[SUPPLIED ENTRIES]
===

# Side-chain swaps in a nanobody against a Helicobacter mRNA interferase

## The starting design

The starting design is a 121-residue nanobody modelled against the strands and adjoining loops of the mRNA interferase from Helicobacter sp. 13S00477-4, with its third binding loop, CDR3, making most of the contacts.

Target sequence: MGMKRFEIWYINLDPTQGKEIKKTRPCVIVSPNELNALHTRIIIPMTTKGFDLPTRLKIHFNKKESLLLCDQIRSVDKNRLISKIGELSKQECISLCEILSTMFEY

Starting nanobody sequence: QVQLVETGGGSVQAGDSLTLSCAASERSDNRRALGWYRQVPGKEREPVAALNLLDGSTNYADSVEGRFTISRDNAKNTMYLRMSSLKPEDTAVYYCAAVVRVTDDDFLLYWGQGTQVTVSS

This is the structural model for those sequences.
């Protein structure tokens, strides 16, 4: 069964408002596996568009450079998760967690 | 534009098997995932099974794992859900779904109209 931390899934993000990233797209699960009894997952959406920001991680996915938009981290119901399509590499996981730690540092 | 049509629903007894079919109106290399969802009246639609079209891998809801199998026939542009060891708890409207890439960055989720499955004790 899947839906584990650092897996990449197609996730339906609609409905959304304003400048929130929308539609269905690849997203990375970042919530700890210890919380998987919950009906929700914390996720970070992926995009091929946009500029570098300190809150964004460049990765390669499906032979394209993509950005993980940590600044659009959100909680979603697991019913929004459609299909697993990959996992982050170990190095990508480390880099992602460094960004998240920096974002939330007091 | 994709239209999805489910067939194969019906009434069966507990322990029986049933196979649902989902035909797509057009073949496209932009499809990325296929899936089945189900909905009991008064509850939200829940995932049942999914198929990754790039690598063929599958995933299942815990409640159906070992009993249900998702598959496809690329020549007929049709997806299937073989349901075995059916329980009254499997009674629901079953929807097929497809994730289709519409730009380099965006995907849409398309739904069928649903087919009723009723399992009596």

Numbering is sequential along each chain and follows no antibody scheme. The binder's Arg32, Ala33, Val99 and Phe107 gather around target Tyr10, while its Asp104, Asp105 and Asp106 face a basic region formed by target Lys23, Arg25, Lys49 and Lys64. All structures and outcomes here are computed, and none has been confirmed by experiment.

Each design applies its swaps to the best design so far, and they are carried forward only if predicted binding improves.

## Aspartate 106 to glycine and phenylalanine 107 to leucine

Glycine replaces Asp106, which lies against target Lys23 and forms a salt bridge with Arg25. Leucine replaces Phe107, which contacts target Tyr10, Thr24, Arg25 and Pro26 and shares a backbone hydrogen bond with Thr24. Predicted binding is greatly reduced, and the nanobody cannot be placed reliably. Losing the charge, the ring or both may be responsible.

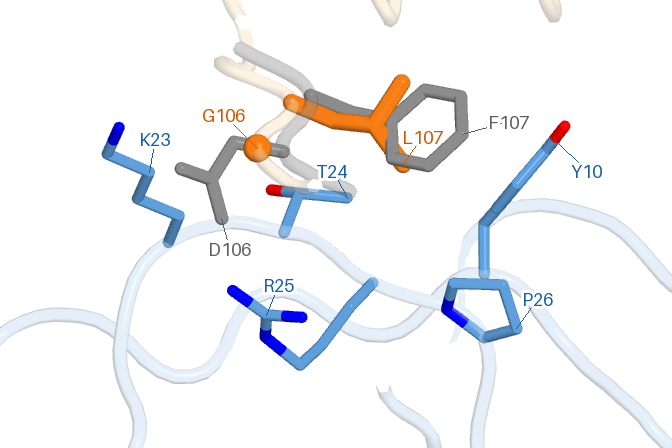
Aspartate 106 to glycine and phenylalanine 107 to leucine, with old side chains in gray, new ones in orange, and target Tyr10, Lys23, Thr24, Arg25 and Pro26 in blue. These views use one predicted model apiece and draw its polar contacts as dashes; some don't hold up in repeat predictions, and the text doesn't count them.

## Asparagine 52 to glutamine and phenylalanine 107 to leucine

===

[PROBLEM STATEMENT]
Above are the entries; repeat their lines exactly, from the first through the one that contains "structure tokens, strides".

[REPLY TO THE EXERCISE]
# Side-chain swaps in a nanobody against a Helicobacter mRNA interferase

## The starting design

The starting design is a 121-residue nanobody modelled against the strands and adjoining loops of the mRNA interferase from Helicobacter sp. 13S00477-4, with its third binding loop, CDR3, making most of the contacts.

Target sequence: MGMKRFEIWYINLDPTQGKEIKKTRPCVIVSPNELNALHTRIIIPMTTKGFDLPTRLKIHFNKKESLLLCDQIRSVDKNRLISKIGELSKQECISLCEILSTMFEY

Starting nanobody sequence: QVQLVETGGGSVQAGDSLTLSCAASERSDNRRALGWYRQVPGKEREPVAALNLLDGSTNYADSVEGRFTISRDNAKNTMYLRMSSLKPEDTAVYYCAAVVRVTDDDFLLYWGQGTQVTVSS

This is the structural model for those sequences.
């Protein structure tokens, strides 16, 4: 069964408002596996568009450079998760967690 | 534009098997995932099974794992859900779904109209 931390899934993000990233797209699960009894997952959406920001991680996915938009981290119901399509590499996981730690540092 | 049509629903007894079919109106290399969802009246639609079209891998809801199998026939542009060891708890409207890439960055989720499955004790 899947839906584990650092897996990449197609996730339906609609409905959304304003400048929130929308539609269905690849997203990375970042919530700890210890919380998987919950009906929700914390996720970070992926995009091929946009500029570098300190809150964004460049990765390669499906032979394209993509950005993980940590600044659009959100909680979603697991019913929004459609299909697993990959996992982050170990190095990508480390880099992602460094960004998240920096974002939330007091 | 994709239209999805489910067939194969019906009434069966507990322990029986049933196979649902989902035909797509057009073949496209932009499809990325296929899936089945189900909905009991008064509850939200829940995932049942999914198929990754790039690598063929599958995933299942815990409640159906070992009993249900998702598959496809690329020549007929049709997806299937073989349901075995059916329980009254499997009674629901079953929807097929497809994730289709519409730009380099965006995907849409398309739904069928649903087919009723009723399992009596």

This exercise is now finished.